Pork and lamb often get a bad rap for being fatty and caloric, when in fact, some cuts, such as lean (trimmed of visible fat) pork loin, has nearly the same calories as lean poultry or fish. With less than 40 calories per ounce, lean pork is as versatile as chicken, but with a meaty flavor and texture, as with beef.
Of course, as with beef, there are fatty cuts of pork and lamb, which are better left out of a very low-calorie regime. As with all protein choices, the key to eating any meat is the word lean.

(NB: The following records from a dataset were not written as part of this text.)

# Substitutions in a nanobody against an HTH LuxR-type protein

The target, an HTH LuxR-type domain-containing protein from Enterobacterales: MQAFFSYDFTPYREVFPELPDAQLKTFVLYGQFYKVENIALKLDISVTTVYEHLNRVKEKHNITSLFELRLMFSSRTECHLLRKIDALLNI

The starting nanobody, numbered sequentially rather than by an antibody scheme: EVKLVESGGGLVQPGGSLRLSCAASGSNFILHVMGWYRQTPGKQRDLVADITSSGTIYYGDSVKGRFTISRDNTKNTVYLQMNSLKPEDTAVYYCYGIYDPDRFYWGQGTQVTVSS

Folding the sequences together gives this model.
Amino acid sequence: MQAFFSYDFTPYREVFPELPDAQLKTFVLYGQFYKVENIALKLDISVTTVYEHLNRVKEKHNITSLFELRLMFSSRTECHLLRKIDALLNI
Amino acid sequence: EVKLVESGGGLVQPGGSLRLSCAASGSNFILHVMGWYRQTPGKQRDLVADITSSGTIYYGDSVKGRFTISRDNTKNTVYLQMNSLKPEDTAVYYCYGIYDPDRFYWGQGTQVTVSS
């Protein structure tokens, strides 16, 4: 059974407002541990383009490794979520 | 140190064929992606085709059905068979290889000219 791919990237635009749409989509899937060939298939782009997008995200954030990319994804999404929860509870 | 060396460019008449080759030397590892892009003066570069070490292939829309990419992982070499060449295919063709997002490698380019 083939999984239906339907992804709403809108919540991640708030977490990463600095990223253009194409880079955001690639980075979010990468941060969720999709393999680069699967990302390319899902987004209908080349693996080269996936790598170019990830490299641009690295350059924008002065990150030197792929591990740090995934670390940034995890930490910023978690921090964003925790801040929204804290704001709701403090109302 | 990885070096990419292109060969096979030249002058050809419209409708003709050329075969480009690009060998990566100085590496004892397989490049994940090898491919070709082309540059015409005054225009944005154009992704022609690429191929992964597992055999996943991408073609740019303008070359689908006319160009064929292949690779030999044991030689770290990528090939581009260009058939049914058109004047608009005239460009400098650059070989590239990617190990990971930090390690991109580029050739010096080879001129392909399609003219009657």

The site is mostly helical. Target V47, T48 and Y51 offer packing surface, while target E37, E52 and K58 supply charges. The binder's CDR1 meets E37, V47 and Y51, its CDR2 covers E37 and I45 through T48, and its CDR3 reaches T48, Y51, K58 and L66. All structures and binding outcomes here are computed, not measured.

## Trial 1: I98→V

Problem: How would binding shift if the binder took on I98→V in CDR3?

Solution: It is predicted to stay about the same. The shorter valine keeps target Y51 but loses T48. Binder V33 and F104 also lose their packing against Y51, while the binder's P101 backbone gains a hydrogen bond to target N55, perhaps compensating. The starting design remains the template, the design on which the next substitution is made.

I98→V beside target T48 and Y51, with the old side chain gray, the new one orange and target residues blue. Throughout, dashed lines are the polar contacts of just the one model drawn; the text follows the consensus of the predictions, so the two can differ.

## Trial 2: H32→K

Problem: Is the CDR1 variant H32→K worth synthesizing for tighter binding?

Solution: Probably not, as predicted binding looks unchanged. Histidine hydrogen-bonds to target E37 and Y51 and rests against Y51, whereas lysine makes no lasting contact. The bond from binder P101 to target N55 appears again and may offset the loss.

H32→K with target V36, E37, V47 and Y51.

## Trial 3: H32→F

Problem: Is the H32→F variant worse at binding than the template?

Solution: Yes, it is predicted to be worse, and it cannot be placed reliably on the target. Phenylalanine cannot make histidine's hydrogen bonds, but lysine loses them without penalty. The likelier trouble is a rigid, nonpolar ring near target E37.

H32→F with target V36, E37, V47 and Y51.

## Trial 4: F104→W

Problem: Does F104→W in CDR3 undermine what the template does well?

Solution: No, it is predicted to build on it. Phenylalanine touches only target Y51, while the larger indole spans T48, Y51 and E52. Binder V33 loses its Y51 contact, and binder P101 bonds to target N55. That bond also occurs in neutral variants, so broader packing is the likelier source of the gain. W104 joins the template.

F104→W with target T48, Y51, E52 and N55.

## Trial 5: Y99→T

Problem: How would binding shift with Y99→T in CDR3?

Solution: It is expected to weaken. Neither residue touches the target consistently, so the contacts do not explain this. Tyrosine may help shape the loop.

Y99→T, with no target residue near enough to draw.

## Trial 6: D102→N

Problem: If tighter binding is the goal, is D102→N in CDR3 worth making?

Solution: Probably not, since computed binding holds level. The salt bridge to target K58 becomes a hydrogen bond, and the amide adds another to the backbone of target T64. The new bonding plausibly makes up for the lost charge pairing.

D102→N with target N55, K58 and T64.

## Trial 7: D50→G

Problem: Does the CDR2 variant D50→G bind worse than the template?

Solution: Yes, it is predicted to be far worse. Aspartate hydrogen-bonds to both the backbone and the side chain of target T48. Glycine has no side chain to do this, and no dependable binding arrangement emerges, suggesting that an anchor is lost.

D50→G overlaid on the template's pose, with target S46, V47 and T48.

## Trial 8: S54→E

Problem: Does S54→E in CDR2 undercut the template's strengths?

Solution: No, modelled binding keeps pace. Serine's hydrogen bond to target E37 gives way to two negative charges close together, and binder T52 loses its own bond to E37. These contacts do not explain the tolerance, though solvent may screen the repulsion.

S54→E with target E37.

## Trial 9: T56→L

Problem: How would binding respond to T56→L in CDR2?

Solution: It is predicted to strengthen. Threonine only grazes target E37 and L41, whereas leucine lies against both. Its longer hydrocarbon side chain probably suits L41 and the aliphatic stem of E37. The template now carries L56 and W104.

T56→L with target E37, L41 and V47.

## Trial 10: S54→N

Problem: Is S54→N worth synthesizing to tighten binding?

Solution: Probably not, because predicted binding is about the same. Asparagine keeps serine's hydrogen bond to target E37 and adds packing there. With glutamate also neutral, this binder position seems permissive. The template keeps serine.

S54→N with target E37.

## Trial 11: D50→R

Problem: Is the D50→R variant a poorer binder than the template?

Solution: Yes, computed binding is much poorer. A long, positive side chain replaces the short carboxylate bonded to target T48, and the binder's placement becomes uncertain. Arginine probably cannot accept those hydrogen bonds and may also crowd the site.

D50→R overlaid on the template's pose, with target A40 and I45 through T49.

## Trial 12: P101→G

Make sure you buy your pork and lamb from a reputable source.
Slow-Cooked Pulled Barbecue Pork
Preparation time: 15 minutes
Cook time: 6 hours
Yield: 4 servings
1 pound pork butt
1-1/2 cups water
1 cup tomato sauce
1 tablespoon minced garlic
1 teaspoon whole grain Dijon mustard
1 teaspoon paprika
1 teaspoon salt
1/4 cup fresh lemon juice
1 tablespoon honey
Place all the ingredients in a slow cooker. Cover and cook on low until the pork is very tender, about 6 hours.

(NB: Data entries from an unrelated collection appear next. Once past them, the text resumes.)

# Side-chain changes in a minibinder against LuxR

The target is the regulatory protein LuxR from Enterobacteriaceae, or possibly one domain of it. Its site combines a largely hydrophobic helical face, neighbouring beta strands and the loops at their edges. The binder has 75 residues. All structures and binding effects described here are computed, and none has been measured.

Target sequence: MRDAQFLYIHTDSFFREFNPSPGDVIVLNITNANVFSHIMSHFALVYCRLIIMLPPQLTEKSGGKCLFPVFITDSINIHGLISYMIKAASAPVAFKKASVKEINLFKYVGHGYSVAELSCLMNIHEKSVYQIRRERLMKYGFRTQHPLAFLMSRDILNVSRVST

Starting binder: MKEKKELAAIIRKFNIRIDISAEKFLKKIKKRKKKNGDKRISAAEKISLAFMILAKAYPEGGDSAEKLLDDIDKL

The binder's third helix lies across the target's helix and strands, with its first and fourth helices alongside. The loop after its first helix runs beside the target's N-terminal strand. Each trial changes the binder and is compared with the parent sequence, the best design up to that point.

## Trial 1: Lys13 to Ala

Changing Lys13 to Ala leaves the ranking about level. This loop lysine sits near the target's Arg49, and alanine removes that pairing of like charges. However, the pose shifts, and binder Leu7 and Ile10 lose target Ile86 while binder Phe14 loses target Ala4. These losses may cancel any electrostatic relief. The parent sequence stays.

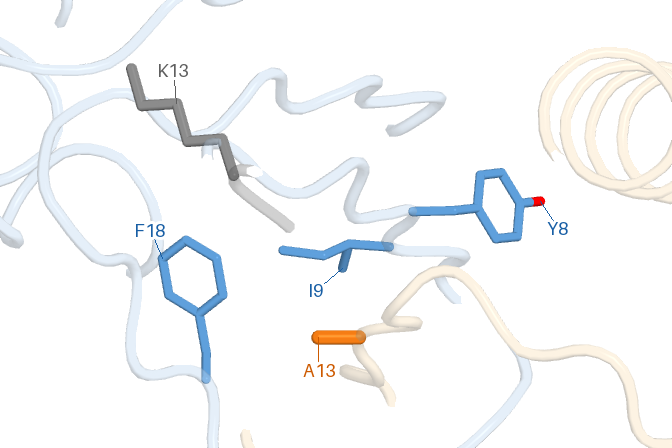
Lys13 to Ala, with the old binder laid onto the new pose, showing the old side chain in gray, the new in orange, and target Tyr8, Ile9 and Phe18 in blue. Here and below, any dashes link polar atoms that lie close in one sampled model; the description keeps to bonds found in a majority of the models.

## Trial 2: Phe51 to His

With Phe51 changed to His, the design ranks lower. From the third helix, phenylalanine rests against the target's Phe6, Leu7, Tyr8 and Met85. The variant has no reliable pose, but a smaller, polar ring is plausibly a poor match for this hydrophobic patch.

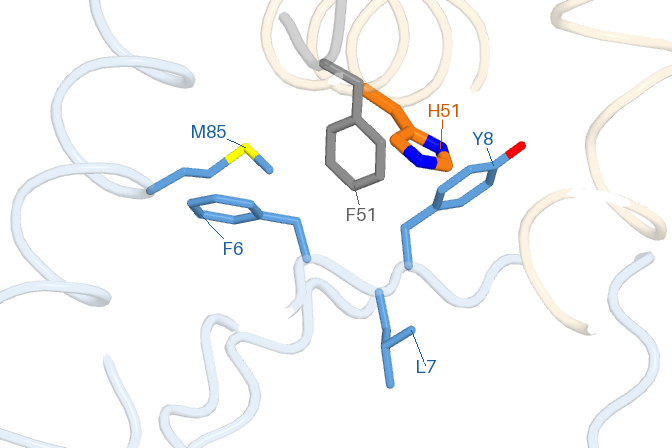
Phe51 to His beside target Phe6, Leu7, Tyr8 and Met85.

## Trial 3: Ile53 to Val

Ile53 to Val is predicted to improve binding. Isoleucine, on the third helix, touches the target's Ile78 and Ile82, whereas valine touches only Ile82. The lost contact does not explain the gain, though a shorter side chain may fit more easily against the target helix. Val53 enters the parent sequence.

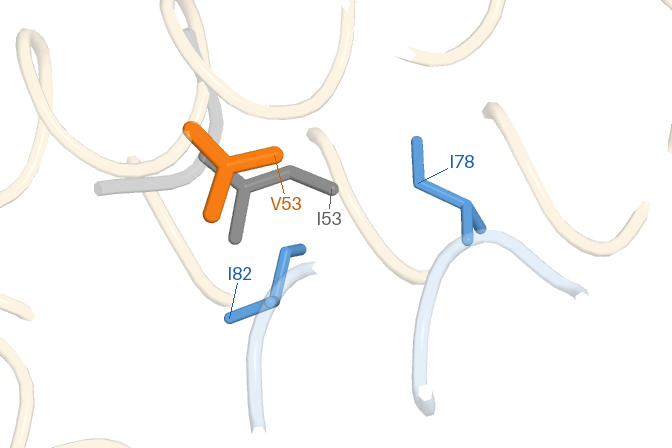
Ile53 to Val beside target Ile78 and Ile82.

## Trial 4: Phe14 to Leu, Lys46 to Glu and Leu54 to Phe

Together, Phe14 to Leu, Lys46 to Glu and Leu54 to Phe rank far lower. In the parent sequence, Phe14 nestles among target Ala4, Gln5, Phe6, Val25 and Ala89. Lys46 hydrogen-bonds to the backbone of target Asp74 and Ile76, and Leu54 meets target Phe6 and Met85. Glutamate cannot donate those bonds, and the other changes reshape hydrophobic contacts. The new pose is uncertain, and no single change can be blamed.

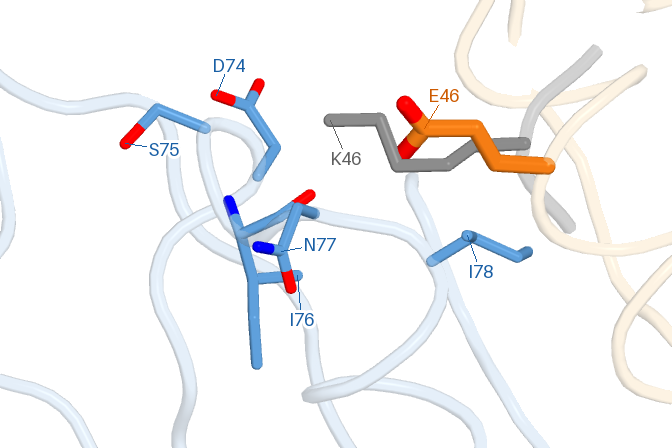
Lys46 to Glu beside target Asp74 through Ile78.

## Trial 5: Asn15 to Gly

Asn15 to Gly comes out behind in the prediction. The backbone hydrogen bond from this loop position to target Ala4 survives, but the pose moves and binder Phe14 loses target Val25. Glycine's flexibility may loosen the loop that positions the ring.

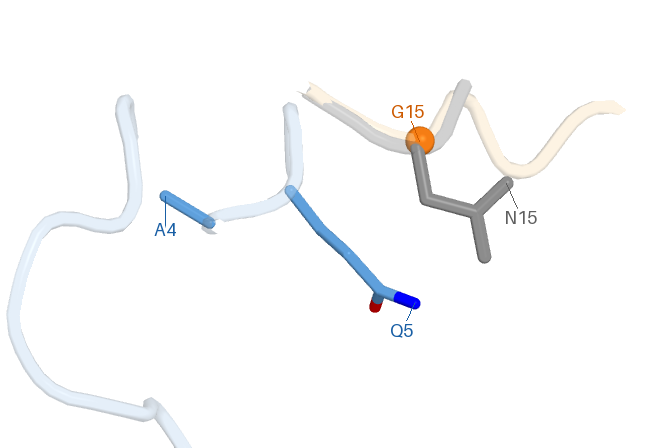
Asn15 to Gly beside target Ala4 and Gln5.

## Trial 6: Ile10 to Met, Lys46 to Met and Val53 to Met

Shred the pork by pulling the meat apart with two forks. Add with salt and pepper to taste.
Per serving: Calories 127; Total fat: 4g; Saturated fat: 1g; Cholesterol: 39mg; Sodium: 976mg; Carbohydrates: 10g; Fiber: 1g; Sugar: 7g; Protein: 13g.
(Recipe by Annabel Cohen)
To make into sandwiches, take two pieces of iceberg leaf lettuce and create a “bun.” This dish freezes well, so you can double or triple the recipe and freeze the rest.
Slow-Cooked Lamb Chops with Oregano
Preparation time: 15 minutes
Cook time: 2 hours
Yield: 2 servings
2 large lamb chops or steaks with bones (1 pound including bone), visible fat removed
Fine sea salt and fresh ground pepper to taste
3 tablespoons fresh lemon juice
1 teaspoon dried oregano
1 bay leaf
1 cup sliced onions
1/2 cup white wine
1/2 cup chicken broth
Fresh chopped parsley, garnish
Place the lamb in a single layer in a 9-x-12-inch glass baking dish.

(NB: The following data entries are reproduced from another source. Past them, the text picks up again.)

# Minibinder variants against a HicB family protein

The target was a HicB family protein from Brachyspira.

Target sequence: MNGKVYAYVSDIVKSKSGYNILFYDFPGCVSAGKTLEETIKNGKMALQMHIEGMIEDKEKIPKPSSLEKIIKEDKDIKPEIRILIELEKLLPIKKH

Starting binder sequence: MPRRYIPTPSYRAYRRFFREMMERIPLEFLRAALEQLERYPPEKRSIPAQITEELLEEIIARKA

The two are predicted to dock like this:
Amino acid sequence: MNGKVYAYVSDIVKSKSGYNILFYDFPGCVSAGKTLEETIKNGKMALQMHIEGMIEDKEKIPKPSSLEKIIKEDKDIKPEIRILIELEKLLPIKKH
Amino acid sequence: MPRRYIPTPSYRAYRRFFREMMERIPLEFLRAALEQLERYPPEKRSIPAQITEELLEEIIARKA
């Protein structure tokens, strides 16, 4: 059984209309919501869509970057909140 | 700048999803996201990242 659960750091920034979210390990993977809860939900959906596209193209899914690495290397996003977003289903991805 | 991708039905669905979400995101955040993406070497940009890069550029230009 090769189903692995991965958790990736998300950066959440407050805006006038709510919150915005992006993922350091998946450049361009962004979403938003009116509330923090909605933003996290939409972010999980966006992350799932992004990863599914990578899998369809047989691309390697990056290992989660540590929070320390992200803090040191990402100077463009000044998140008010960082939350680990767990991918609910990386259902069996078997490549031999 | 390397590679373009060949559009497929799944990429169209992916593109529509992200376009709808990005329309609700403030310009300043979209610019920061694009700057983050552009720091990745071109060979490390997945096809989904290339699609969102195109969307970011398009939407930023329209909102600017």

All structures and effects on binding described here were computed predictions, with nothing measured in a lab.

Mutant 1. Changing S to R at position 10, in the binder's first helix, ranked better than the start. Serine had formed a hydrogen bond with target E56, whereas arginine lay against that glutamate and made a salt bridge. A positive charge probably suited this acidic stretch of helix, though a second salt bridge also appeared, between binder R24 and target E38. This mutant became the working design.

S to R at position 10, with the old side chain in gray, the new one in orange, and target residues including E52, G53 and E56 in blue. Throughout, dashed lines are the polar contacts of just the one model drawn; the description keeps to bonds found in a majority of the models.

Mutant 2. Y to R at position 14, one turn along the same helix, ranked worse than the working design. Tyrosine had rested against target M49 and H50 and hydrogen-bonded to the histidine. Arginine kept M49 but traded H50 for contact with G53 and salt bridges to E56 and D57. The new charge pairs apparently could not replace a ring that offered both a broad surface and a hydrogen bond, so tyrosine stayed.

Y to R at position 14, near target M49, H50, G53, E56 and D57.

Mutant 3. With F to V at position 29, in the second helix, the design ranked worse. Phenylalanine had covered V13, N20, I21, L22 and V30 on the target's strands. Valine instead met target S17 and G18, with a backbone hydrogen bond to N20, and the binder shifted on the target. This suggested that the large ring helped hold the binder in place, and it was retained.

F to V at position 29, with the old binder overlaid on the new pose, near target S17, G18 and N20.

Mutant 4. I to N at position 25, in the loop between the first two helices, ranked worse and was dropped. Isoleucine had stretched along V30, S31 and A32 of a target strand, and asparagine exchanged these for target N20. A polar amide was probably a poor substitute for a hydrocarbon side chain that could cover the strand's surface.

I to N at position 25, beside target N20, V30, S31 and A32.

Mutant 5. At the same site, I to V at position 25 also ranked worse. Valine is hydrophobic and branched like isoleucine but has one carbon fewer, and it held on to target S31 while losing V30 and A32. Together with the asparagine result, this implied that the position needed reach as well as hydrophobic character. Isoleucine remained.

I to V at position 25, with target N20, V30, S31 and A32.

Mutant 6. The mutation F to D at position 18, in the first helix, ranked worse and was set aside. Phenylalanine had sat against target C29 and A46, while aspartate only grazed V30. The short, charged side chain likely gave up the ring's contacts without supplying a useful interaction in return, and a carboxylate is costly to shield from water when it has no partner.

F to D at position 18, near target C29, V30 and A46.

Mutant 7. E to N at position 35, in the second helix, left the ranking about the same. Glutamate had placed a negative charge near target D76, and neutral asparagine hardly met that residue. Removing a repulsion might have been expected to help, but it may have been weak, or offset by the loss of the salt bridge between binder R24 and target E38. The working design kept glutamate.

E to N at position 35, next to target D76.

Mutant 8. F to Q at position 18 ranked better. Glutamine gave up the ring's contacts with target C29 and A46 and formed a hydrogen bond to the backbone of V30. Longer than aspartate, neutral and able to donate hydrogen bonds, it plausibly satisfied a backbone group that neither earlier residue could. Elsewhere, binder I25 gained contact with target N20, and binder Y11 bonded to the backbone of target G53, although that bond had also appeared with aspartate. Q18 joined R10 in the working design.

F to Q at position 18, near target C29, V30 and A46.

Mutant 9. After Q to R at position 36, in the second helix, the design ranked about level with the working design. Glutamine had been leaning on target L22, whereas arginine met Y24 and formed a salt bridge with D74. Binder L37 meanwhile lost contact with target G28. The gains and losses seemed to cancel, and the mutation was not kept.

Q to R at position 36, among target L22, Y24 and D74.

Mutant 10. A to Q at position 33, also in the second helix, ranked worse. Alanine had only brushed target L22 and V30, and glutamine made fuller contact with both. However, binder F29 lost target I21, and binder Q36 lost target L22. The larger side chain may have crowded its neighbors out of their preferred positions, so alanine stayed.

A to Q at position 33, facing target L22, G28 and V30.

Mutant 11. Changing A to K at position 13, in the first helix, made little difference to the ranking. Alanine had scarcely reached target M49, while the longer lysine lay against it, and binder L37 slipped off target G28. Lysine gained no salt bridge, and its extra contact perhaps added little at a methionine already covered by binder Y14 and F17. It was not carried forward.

Sprinkle salt and pepper over the meat and drizzle with lemon juice. Sprinkle the grated peel and oregano over the lamb and drizzle with olive oil. Place a bay leaf between the chops. Cover the dish with plastic wrap and refrigerate 4 hours or more.
Preheat the oven to 300°F.
Heat a skillet over high heat. Place the lamb in the skillet and brown on both sides before placing it back into the baking dish. Sprinkle the onions over the meat and pour in the wine and broth.
Cover the dish with foil and cook for 2 or more hours until the meat is very tender. Serve hot with the parsley garnish. Don't eat any of the remaining fat.
Per serving: Calories 286; Total fat: 14g; Saturated fat: 5g; Cholesterol: 102mg; Sodium: 594mg; Carbohydrates: 8g; Fiber: 2g; Sugar: 3g; Protein: 30g.
(Recipe by Annabel Cohen)
Lamb chops are naturally fatty, so if any fat remains on the chop, discard the fat.